» **Input data**
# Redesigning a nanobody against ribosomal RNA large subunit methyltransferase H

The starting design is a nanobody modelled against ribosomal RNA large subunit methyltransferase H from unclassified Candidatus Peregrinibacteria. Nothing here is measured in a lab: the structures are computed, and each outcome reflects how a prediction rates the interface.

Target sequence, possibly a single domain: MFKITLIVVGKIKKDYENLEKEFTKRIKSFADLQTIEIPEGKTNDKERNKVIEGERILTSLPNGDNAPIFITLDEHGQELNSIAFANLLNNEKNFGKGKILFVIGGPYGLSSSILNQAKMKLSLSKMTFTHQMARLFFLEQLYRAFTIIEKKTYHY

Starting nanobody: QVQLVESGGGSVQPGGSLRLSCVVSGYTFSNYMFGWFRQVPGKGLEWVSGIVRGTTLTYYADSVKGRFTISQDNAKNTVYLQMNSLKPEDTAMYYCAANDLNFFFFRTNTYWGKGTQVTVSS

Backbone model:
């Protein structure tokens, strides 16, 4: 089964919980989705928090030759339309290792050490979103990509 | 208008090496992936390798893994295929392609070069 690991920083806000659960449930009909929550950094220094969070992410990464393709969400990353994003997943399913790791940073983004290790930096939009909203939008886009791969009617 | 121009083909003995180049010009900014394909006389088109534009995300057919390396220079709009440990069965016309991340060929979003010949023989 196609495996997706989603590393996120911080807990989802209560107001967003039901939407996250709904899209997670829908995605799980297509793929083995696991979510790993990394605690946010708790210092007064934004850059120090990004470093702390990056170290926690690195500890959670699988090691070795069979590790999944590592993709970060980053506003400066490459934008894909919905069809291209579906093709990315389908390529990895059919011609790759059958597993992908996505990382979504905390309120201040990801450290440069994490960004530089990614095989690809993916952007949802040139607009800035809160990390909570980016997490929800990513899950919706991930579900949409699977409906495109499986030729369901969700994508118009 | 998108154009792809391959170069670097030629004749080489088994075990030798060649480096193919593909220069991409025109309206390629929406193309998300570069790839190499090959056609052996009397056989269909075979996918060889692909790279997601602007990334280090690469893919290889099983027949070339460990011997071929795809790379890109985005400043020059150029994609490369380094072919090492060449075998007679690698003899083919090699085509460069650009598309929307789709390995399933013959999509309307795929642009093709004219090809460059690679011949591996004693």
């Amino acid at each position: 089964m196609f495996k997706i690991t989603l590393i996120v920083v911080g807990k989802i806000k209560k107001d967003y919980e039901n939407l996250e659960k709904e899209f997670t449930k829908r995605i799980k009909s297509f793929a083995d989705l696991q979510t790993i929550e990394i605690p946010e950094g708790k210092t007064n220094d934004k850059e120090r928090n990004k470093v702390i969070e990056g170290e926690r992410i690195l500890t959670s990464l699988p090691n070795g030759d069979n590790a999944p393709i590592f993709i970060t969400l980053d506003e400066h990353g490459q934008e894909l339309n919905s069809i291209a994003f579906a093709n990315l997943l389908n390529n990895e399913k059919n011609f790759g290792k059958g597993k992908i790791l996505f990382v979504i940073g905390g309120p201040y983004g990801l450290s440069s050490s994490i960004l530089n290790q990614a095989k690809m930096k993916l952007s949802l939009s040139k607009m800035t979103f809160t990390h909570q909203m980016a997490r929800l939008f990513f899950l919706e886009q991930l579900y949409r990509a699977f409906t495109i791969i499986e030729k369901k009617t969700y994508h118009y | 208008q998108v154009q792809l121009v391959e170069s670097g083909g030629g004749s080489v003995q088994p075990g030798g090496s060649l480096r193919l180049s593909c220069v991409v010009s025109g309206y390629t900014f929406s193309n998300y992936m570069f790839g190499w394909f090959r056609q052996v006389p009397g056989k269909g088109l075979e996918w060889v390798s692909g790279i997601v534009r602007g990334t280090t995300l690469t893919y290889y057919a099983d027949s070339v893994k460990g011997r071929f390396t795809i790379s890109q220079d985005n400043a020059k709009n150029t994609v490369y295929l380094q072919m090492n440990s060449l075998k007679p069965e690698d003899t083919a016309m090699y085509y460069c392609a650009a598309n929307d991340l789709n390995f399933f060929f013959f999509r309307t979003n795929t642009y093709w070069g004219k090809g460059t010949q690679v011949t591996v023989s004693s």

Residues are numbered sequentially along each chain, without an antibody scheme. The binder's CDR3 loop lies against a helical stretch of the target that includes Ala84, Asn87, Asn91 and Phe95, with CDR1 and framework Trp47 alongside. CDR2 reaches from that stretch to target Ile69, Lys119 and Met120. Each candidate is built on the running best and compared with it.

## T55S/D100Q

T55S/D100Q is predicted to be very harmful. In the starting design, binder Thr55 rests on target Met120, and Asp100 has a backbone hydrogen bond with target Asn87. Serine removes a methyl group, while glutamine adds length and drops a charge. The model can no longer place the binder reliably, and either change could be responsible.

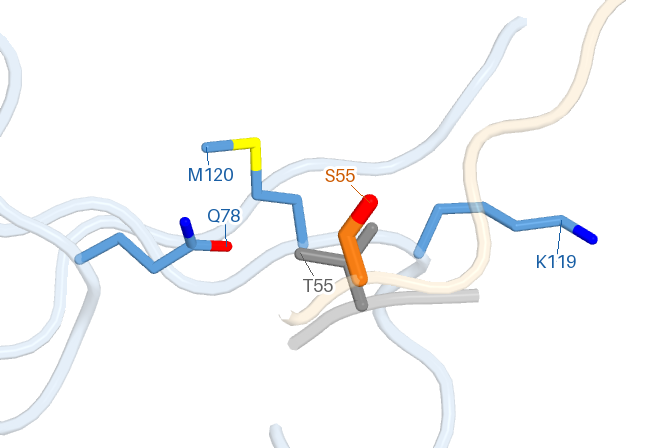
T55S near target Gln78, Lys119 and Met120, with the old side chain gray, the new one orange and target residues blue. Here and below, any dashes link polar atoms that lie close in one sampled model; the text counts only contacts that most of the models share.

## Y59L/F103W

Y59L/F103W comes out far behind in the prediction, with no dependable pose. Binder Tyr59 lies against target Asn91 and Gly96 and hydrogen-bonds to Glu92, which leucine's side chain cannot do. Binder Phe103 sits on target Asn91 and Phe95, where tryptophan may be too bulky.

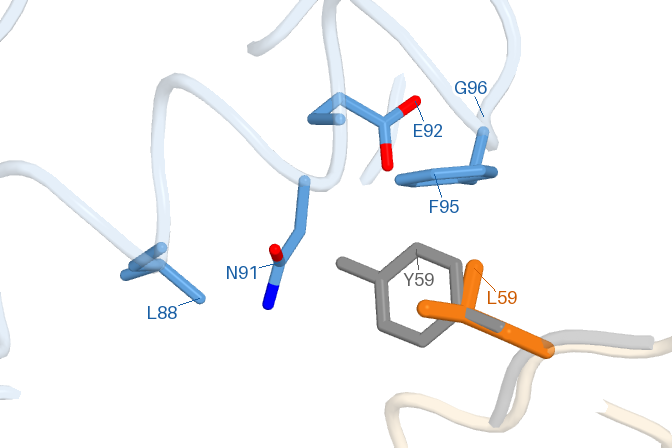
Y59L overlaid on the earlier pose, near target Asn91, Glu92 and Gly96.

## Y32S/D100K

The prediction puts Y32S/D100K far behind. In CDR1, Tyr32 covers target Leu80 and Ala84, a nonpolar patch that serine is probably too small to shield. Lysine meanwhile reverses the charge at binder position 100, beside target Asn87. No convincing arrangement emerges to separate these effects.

» **What this task involves**
Would you print all of the material exactly as written, minus the pictures?

» **Task result**
# Redesigning a nanobody against ribosomal RNA large subunit methyltransferase H

The starting design is a nanobody modelled against ribosomal RNA large subunit methyltransferase H from unclassified Candidatus Peregrinibacteria. Nothing here is measured in a lab: the structures are computed, and each outcome reflects how a prediction rates the interface.

Target sequence, possibly a single domain: MFKITLIVVGKIKKDYENLEKEFTKRIKSFADLQTIEIPEGKTNDKERNKVIEGERILTSLPNGDNAPIFITLDEHGQELNSIAFANLLNNEKNFGKGKILFVIGGPYGLSSSILNQAKMKLSLSKMTFTHQMARLFFLEQLYRAFTIIEKKTYHY

Starting nanobody: QVQLVESGGGSVQPGGSLRLSCVVSGYTFSNYMFGWFRQVPGKGLEWVSGIVRGTTLTYYADSVKGRFTISQDNAKNTVYLQMNSLKPEDTAMYYCAANDLNFFFFRTNTYWGKGTQVTVSS

Backbone model:
């Protein structure tokens, strides 16, 4: 089964919980989705928090030759339309290792050490979103990509 | 208008090496992936390798893994295929392609070069 690991920083806000659960449930009909929550950094220094969070992410990464393709969400990353994003997943399913790791940073983004290790930096939009909203939008886009791969009617 | 121009083909003995180049010009900014394909006389088109534009995300057919390396220079709009440990069965016309991340060929979003010949023989 196609495996997706989603590393996120911080807990989802209560107001967003039901939407996250709904899209997670829908995605799980297509793929083995696991979510790993990394605690946010708790210092007064934004850059120090990004470093702390990056170290926690690195500890959670699988090691070795069979590790999944590592993709970060980053506003400066490459934008894909919905069809291209579906093709990315389908390529990895059919011609790759059958597993992908996505990382979504905390309120201040990801450290440069994490960004530089990614095989690809993916952007949802040139607009800035809160990390909570980016997490929800990513899950919706991930579900949409699977409906495109499986030729369901969700994508118009 | 998108154009792809391959170069670097030629004749080489088994075990030798060649480096193919593909220069991409025109309206390629929406193309998300570069790839190499090959056609052996009397056989269909075979996918060889692909790279997601602007990334280090690469893919290889099983027949070339460990011997071929795809790379890109985005400043020059150029994609490369380094072919090492060449075998007679690698003899083919090699085509460069650009598309929307789709390995399933013959999509309307795929642009093709004219090809460059690679011949591996004693």
């Amino acid at each position: 089964m196609f495996k997706i690991t989603l590393i996120v920083v911080g807990k989802i806000k209560k107001d967003y919980e039901n939407l996250e659960k709904e899209f997670t449930k829908r995605i799980k009909s297509f793929a083995d989705l696991q979510t790993i929550e990394i605690p946010e950094g708790k210092t007064n220094d934004k850059e120090r928090n990004k470093v702390i969070e990056g170290e926690r992410i690195l500890t959670s990464l699988p090691n070795g030759d069979n590790a999944p393709i590592f993709i970060t969400l980053d506003e400066h990353g490459q934008e894909l339309n919905s069809i291209a994003f579906a093709n990315l997943l389908n390529n990895e399913k059919n011609f790759g290792k059958g597993k992908i790791l996505f990382v979504i940073g905390g309120p201040y983004g990801l450290s440069s050490s994490i960004l530089n290790q990614a095989k690809m930096k993916l952007s949802l939009s040139k607009m800035t979103f809160t990390h909570q909203m980016a997490r929800l939008f990513f899950l919706e886009q991930l579900y949409r990509a699977f409906t495109i791969i499986e030729k369901k009617t969700y994508h118009y | 208008q998108v154009q792809l121009v391959e170069s670097g083909g030629g004749s080489v003995q088994p075990g030798g090496s060649l480096r193919l180049s593909c220069v991409v010009s025109g309206y390629t900014f929406s193309n998300y992936m570069f790839g190499w394909f090959r056609q052996v006389p009397g056989k269909g088109l075979e996918w060889v390798s692909g790279i997601v534009r602007g990334t280090t995300l690469t893919y290889y057919a099983d027949s070339v893994k460990g011997r071929f390396t795809i790379s890109q220079d985005n400043a020059k709009n150029t994609v490369y295929l380094q072919m090492n440990s060449l075998k007679p069965e690698d003899t083919a016309m090699y085509y460069c392609a650009a598309n929307d991340l789709n390995f399933f060929f013959f999509r309307t979003n795929t642009y093709w070069g004219k090809g460059t010949q690679v011949t591996v023989s004693s």

Residues are numbered sequentially along each chain, without an antibody scheme. The binder's CDR3 loop lies against a helical stretch of the target that includes Ala84, Asn87, Asn91 and Phe95, with CDR1 and framework Trp47 alongside. CDR2 reaches from that stretch to target Ile69, Lys119 and Met120. Each candidate is built on the running best and compared with it.

## T55S/D100Q

T55S/D100Q is predicted to be very harmful. In the starting design, binder Thr55 rests on target Met120, and Asp100 has a backbone hydrogen bond with target Asn87. Serine removes a methyl group, while glutamine adds length and drops a charge. The model can no longer place the binder reliably, and either change could be responsible.

T55S near target Gln78, Lys119 and Met120, with the old side chain gray, the new one orange and target residues blue. Here and below, any dashes link polar atoms that lie close in one sampled model; the text counts only contacts that most of the models share.

## Y59L/F103W

Y59L/F103W comes out far behind in the prediction, with no dependable pose. Binder Tyr59 lies against target Asn91 and Gly96 and hydrogen-bonds to Glu92, which leucine's side chain cannot do. Binder Phe103 sits on target Asn91 and Phe95, where tryptophan may be too bulky.

Y59L overlaid on the earlier pose, near target Asn91, Glu92 and Gly96.

## Y32S/D100K

The prediction puts Y32S/D100K far behind. In CDR1, Tyr32 covers target Leu80 and Ala84, a nonpolar patch that serine is probably too small to shield. Lysine meanwhile reverses the charge at binder position 100, beside target Asn87. No convincing arrangement emerges to separate these effects.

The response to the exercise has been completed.